We were blessed that our hotel was just near the church. We walked to Manger Square and made our way to the church which, according to Google, “is the oldest site continuously used as a place of worship in Christianity, and the basilica is the oldest major church in the Holy Land.”

 

Like the Church of the Holy Sepulcher, this church has mixed affiliations. Here it is mainly Greek Orthodox, Roman Catholic, Armenian Apostolic, with a minority of Coptic Orthodox and Syriac Orthodox. The main basilica is maintained by the Greek Orthodox Patriarchate.

 

Bending low, we entered the church through the Door of Humility which is about 4 feet high. Originally, it was so designed to prevent marauders from entering the church on horseback. But maybe, by God’s design, it is to remind pilgrims to approach this place with humility and bend our knees in submission to God’s will.


Door of Humility


As we straightened up, our eyes were drawn to traces of the medieval golden mosaics on the wall lit by sanctuary lamps. We joined the long queue of people going down to the Grotto of the Nativity, located beneath the main altar.

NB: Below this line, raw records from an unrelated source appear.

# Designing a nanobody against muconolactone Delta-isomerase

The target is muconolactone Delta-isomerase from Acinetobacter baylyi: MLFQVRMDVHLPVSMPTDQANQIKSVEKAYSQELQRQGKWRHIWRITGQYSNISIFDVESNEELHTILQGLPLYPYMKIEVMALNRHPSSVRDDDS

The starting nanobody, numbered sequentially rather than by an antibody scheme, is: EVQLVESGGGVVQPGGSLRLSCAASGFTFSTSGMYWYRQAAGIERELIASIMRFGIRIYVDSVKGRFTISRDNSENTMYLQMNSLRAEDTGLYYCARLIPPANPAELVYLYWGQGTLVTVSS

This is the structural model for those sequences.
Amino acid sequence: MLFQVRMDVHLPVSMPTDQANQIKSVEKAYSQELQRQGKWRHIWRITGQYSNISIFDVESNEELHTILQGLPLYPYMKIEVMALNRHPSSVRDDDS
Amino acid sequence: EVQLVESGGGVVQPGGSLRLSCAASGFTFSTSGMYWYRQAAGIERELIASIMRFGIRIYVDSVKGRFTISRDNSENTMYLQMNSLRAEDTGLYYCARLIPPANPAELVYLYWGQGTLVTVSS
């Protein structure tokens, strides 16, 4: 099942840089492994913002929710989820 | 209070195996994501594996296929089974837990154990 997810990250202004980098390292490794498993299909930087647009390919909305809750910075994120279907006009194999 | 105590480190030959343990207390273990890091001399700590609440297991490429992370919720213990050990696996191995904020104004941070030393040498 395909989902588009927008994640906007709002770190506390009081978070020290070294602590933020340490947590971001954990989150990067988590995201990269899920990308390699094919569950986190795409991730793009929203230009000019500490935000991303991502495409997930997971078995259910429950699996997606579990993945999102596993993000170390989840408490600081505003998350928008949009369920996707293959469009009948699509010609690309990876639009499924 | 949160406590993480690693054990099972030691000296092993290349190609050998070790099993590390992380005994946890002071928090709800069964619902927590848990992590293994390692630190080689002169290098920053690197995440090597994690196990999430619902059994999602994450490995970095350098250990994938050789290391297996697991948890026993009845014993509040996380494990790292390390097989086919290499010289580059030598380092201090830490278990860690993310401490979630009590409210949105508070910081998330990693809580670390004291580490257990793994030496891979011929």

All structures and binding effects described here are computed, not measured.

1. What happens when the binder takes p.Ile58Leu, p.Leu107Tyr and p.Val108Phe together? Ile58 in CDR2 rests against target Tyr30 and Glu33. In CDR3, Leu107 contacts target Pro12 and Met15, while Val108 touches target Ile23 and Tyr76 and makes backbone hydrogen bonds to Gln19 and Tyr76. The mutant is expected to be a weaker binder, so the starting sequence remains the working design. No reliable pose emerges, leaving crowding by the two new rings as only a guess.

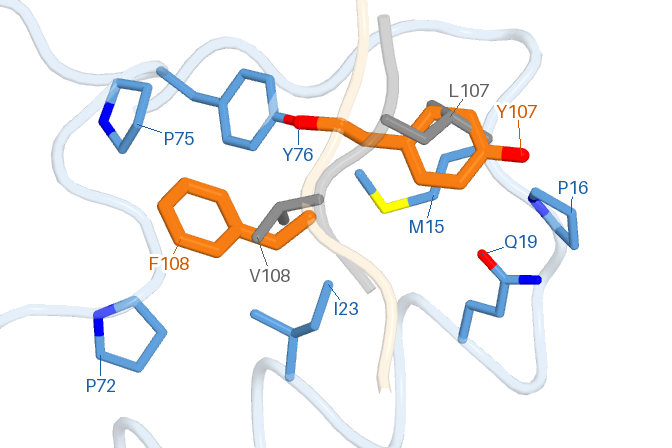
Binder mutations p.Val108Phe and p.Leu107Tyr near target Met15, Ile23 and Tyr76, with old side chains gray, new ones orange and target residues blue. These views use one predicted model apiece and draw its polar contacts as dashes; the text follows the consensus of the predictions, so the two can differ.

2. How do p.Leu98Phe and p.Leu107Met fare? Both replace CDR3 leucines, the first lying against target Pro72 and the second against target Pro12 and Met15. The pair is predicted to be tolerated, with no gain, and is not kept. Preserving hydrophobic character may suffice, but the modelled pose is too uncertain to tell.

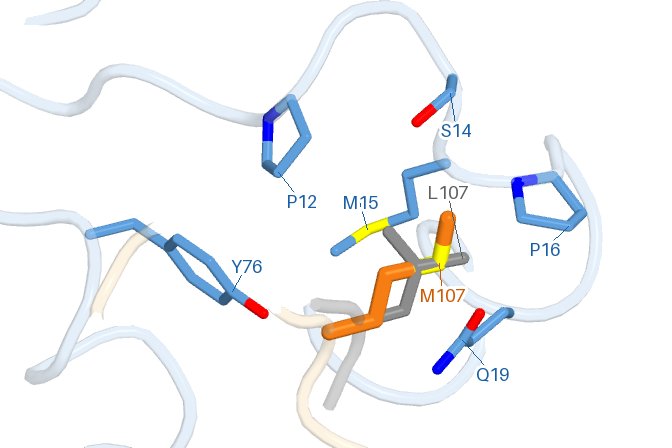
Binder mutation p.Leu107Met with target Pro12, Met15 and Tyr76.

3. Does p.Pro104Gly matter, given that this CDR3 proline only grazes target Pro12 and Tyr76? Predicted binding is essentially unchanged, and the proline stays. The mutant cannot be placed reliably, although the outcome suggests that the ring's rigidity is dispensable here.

The long wait gave us time to inspect the Iconostasis, a wall of icons and religious paintings which separated the nave from the sanctuary.

 

I was disappointed that the long line of people waiting behind me prevented me from truly savoring the experience of being where our Savior was born. But I still felt blessed to be able to touch the stone in the middle of the 14-point silver star. The stone is said to be the one where Mary laid Jesus after his birth.

 

I pensively made my way out of the grotto, taking time to peek at the original 4th century mosaic from the Constantinian basilica and thanking God for the chance to walk back through history, His Story.

 

To be in Bethlehem on Christmas Eve is now in my bucket list. I pray for peace in the Holy Land that God may fulfill that dream for me.